*Problem to solve*
For this exercise, copy exactly the lines below from the one with "Consultant: No, it" through the one with "The p.Phe73Met substitution, overlaid" and leave out the pictures.

*Data in this exercise*
---------------
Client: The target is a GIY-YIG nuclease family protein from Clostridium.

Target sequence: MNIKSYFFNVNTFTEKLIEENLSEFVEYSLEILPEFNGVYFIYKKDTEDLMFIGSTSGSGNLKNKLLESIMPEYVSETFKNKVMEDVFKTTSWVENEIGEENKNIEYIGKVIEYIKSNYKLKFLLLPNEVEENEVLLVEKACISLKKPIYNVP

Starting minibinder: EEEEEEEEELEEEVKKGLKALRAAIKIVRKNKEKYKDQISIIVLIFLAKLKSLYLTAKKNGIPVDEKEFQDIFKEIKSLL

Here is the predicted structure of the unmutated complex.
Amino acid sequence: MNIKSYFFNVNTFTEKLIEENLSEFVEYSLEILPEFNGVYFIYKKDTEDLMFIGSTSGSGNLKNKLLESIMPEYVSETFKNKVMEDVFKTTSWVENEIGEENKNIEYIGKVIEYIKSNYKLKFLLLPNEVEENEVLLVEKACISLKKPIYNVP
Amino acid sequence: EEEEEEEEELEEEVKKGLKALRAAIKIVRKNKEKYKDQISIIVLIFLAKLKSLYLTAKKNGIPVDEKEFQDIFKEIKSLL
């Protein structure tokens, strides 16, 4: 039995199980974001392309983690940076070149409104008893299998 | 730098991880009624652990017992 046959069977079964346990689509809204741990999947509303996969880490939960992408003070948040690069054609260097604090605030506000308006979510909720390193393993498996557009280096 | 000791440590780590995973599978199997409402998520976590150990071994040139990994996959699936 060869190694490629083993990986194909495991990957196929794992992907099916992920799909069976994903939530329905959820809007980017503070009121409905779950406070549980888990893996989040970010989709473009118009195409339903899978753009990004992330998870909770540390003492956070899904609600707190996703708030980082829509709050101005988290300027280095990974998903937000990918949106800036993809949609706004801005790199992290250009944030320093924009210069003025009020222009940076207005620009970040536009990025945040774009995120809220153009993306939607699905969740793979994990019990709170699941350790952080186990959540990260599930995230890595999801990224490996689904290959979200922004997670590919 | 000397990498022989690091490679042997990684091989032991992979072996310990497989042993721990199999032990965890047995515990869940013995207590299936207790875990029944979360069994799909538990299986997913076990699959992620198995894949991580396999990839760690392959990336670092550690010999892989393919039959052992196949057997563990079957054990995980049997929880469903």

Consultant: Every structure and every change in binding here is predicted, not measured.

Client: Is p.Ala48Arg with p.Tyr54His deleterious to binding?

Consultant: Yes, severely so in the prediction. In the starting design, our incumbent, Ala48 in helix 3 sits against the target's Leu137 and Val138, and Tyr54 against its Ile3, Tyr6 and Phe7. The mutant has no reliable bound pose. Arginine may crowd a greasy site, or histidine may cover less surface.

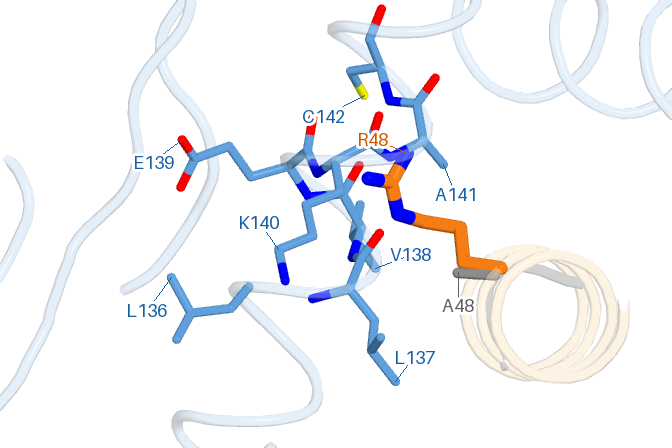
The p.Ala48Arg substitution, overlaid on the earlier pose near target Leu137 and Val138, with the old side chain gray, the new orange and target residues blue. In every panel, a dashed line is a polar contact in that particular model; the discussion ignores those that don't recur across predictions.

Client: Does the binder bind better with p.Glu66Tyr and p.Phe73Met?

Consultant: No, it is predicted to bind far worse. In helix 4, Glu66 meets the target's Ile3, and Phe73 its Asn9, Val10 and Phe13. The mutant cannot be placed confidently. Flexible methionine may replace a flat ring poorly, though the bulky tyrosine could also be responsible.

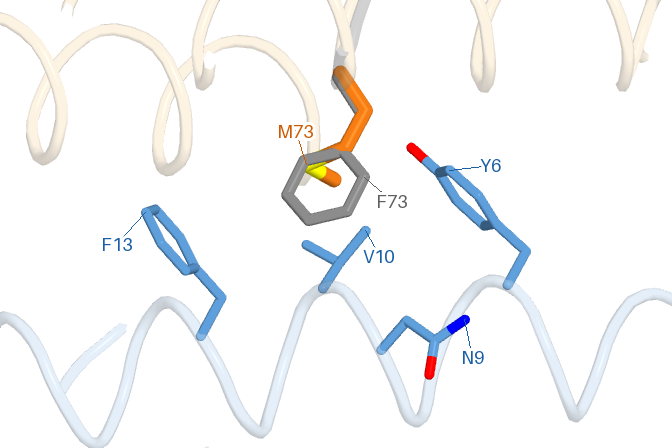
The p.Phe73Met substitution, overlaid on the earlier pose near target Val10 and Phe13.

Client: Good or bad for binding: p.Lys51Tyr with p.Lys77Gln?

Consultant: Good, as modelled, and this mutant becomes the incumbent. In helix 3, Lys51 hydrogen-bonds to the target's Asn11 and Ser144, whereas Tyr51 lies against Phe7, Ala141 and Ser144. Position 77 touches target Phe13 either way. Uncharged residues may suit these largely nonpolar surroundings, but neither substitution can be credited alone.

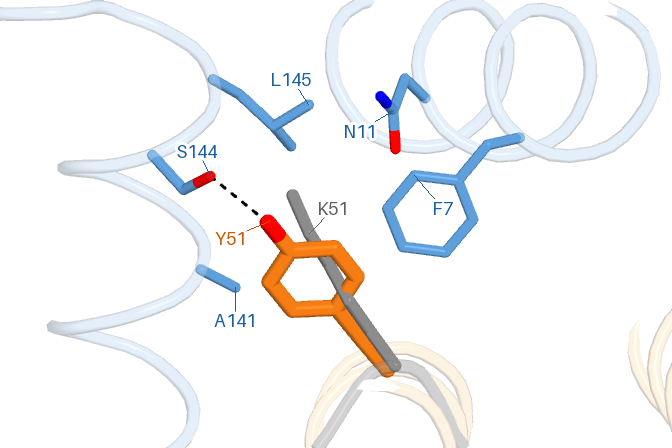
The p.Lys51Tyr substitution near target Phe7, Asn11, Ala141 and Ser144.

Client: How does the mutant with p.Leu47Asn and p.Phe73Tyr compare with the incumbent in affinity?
---------------
*Solution to this problem*
Consultant: No, it is predicted to bind far worse. In helix 4, Glu66 meets the target's Ile3, and Phe73 its Asn9, Val10 and Phe13. The mutant cannot be placed confidently. Flexible methionine may replace a flat ring poorly, though the bulky tyrosine could also be responsible.

The p.Phe73Met substitution, overlaid on the earlier pose near target Val10 and Phe13.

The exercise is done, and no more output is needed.